Deterioration and loss of the microscopic connections between brain cells (referred to as synapses) underlies the memory loss and other mental dysfunction seen in Alzheimer disease. The culprit behind all of this damage and destruction is believed to be soluble beta amyloid fibrils. They bind to specific sites on nerve cell membranes (the outer coatings of the nerve cells) in the region of synaptic connections. In so doing, they trigger the production of inflammation and subsequent damage to the tiny nerve cell connections. As they are lost, the nerve cells become functionally disconnected and can't perform the computer-like computations that are the basis for every thought we have.
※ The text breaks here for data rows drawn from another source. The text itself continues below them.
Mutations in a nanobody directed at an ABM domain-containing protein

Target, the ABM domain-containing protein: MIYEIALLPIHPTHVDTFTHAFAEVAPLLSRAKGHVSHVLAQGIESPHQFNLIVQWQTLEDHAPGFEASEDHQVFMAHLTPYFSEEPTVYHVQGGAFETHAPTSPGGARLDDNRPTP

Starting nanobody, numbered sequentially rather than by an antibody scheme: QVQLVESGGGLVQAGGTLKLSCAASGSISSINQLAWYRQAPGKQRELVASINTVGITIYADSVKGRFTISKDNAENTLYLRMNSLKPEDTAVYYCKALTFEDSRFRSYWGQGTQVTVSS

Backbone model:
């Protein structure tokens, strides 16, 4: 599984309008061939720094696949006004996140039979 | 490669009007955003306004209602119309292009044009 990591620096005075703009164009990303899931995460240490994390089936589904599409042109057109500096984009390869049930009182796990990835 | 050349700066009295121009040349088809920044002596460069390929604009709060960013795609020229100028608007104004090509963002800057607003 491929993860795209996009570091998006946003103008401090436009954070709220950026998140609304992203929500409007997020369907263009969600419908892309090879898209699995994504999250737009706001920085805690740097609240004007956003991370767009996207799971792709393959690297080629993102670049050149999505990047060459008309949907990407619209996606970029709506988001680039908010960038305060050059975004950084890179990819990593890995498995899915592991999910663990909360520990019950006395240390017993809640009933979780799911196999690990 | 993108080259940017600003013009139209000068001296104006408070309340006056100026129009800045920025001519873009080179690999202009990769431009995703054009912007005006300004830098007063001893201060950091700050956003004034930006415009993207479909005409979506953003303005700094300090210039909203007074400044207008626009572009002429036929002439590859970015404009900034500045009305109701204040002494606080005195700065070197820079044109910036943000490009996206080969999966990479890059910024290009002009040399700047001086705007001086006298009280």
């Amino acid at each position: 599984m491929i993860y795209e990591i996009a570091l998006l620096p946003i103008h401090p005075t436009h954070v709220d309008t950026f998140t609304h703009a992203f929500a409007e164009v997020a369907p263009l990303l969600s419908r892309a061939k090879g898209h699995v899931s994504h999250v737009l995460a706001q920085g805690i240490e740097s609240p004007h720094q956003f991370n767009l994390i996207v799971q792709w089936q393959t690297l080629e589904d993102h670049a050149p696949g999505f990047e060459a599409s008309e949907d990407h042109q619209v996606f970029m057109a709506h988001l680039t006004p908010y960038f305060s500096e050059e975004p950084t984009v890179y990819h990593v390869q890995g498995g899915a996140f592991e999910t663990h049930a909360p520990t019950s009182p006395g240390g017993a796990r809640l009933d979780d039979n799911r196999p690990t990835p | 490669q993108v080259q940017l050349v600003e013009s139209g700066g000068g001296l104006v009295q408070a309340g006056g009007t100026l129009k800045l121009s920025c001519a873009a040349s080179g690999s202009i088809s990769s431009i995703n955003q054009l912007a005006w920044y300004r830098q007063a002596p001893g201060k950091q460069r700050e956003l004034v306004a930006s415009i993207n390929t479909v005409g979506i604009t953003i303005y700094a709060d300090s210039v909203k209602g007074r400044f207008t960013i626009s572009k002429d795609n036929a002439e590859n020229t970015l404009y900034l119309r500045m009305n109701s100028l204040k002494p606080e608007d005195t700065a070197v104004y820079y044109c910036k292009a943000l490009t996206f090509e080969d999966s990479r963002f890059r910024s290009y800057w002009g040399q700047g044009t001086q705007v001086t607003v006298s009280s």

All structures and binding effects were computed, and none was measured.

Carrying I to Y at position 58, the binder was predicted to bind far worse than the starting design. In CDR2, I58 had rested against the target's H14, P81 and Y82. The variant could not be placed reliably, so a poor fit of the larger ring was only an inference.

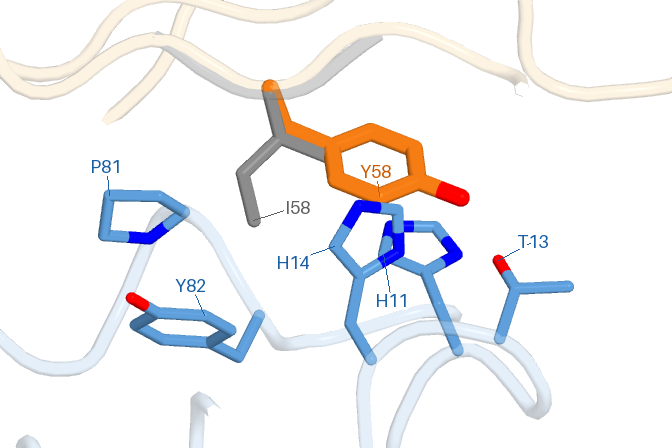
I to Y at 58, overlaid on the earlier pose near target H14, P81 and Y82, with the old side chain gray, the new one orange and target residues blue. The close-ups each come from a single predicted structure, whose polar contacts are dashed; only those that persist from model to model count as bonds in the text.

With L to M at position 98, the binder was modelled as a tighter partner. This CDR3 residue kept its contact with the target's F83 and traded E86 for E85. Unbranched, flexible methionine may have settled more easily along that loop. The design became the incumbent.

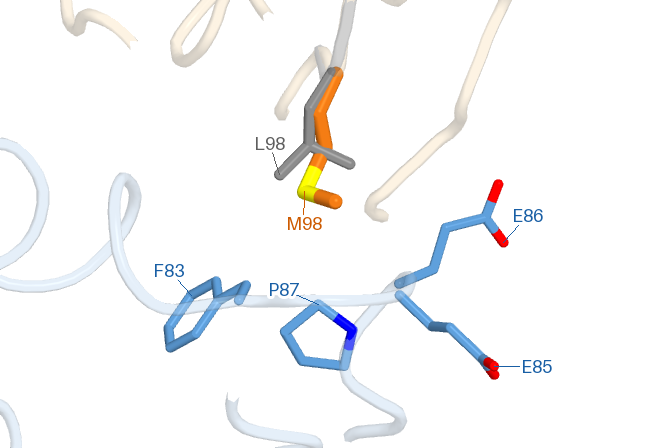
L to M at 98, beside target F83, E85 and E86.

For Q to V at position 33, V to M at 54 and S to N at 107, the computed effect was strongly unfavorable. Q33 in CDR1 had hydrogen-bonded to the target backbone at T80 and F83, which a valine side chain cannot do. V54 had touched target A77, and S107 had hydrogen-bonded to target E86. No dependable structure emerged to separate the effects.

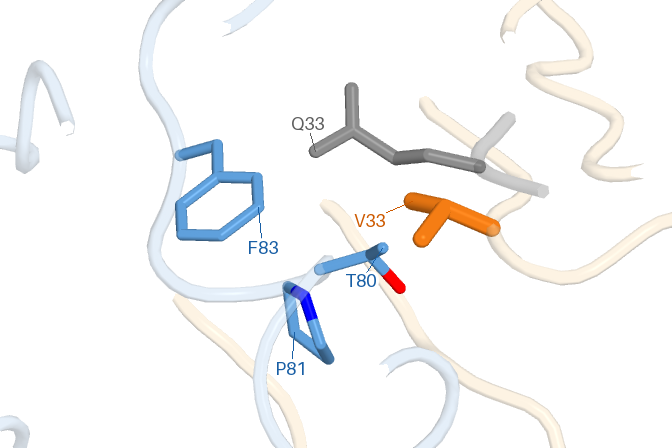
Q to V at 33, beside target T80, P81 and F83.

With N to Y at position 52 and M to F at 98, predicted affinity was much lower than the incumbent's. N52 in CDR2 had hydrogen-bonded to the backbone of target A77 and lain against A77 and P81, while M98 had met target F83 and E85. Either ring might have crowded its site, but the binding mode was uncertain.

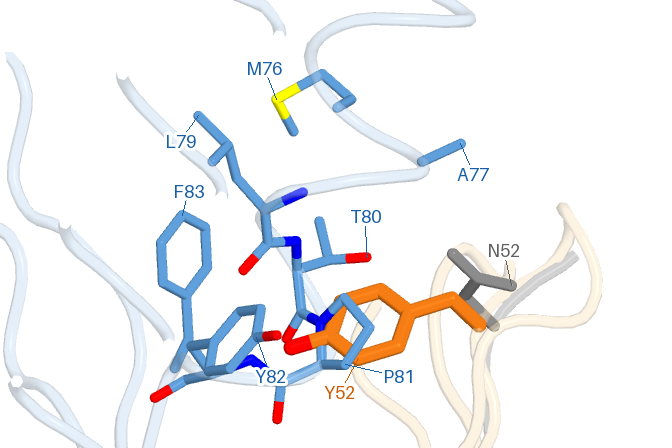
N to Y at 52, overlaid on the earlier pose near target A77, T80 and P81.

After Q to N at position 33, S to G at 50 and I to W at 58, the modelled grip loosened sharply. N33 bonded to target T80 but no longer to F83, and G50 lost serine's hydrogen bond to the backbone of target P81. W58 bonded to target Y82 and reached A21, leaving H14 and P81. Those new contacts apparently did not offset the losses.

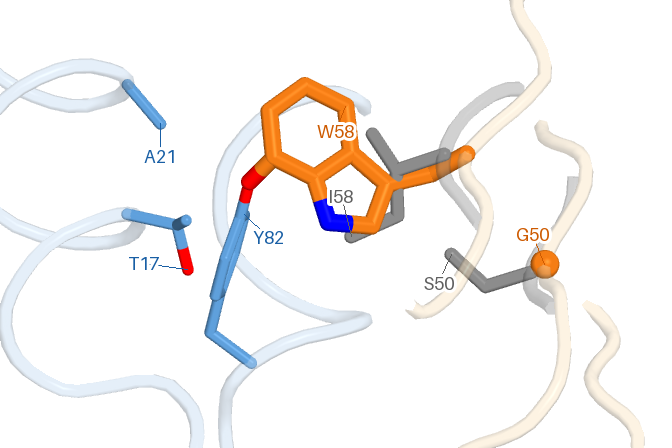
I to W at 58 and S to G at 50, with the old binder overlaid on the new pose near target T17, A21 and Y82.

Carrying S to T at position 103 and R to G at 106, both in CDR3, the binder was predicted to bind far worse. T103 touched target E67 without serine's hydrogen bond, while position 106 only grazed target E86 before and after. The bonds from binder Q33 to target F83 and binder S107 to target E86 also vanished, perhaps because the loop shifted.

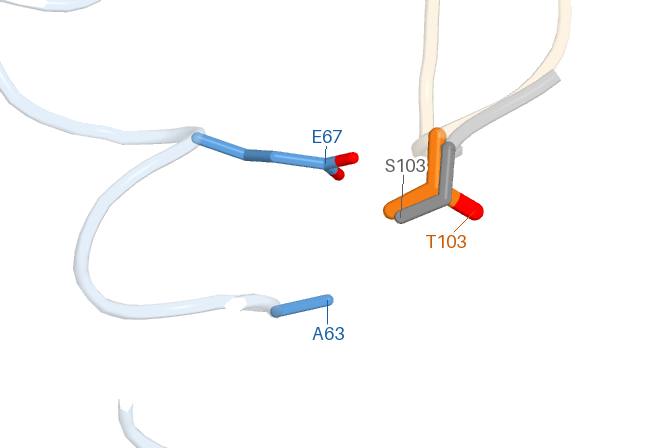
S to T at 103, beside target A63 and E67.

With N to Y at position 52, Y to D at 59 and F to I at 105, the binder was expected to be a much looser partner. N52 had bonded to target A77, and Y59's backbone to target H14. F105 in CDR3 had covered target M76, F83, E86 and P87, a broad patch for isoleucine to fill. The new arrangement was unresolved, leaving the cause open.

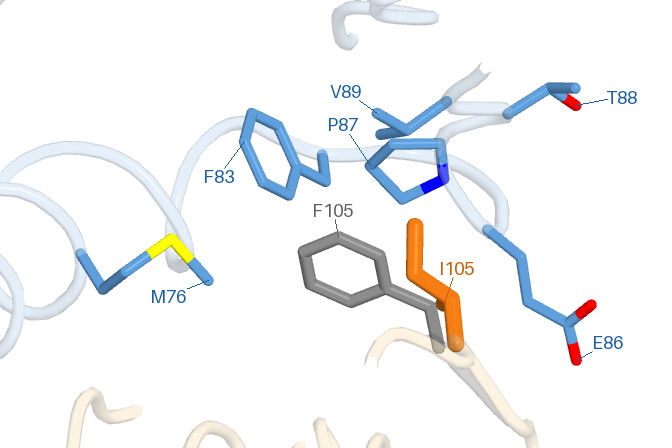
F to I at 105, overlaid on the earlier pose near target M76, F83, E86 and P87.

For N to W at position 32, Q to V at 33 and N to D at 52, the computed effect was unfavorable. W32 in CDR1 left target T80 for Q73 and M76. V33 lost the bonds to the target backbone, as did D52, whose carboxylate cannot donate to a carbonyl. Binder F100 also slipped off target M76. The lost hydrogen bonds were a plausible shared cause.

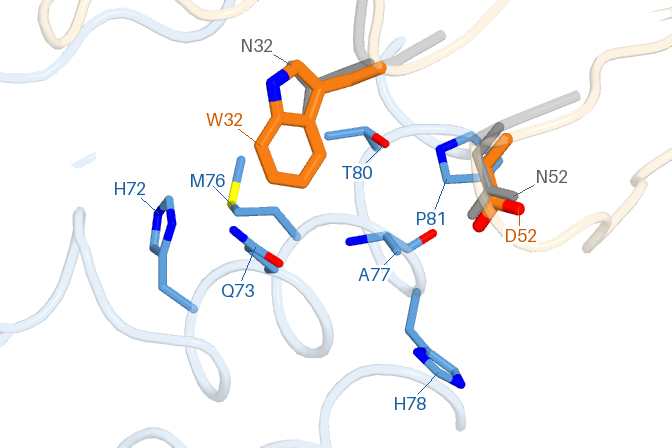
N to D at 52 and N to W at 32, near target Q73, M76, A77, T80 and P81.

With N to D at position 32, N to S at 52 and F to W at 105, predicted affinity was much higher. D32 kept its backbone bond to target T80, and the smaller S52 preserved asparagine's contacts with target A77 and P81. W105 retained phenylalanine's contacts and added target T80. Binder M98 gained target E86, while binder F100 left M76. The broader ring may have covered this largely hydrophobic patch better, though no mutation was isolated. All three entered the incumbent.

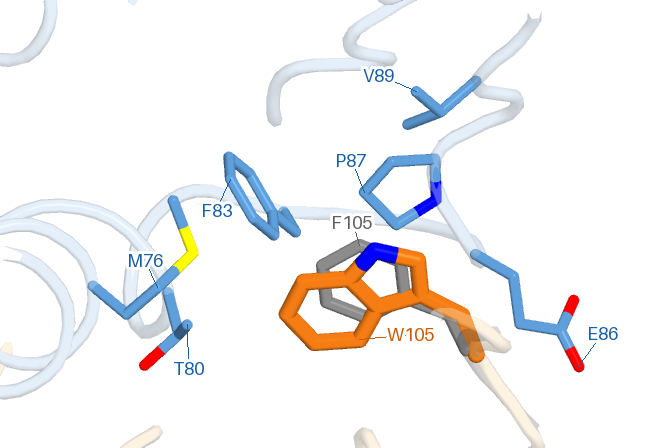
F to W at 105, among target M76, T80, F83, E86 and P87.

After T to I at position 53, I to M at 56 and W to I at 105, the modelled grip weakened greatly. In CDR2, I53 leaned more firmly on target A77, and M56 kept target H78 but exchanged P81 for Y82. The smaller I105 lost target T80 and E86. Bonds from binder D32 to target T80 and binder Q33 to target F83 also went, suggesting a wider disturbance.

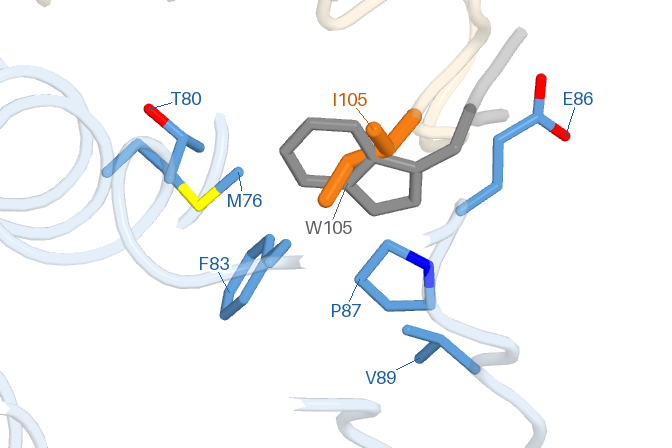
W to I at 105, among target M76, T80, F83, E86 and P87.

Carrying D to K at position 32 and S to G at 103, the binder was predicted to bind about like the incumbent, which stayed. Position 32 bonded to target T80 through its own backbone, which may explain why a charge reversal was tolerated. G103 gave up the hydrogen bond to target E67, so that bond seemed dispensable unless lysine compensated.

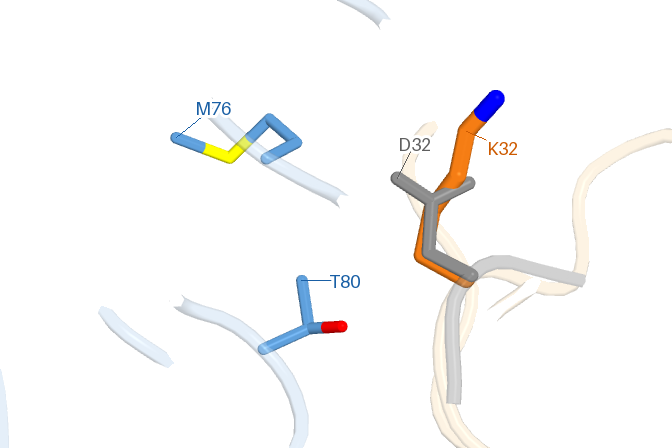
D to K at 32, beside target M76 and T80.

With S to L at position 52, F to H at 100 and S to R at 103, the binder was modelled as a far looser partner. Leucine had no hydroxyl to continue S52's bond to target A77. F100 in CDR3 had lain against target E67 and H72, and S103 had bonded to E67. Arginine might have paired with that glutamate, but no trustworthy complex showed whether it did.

This information is not particularly new. However, the observation that a protective mechanism exists that can shield nerve cells from the beta amyloid toxins is. The exciting thing about this finding is that it can prevent the deleterious changes from happening before symptoms develop! The savior in all of this drama is the hormone insulin. It so happens that insulin in the brain prevents the binding of beta amyloid fibrils to the receptors they must interact with to cause damage to the synaptic connections.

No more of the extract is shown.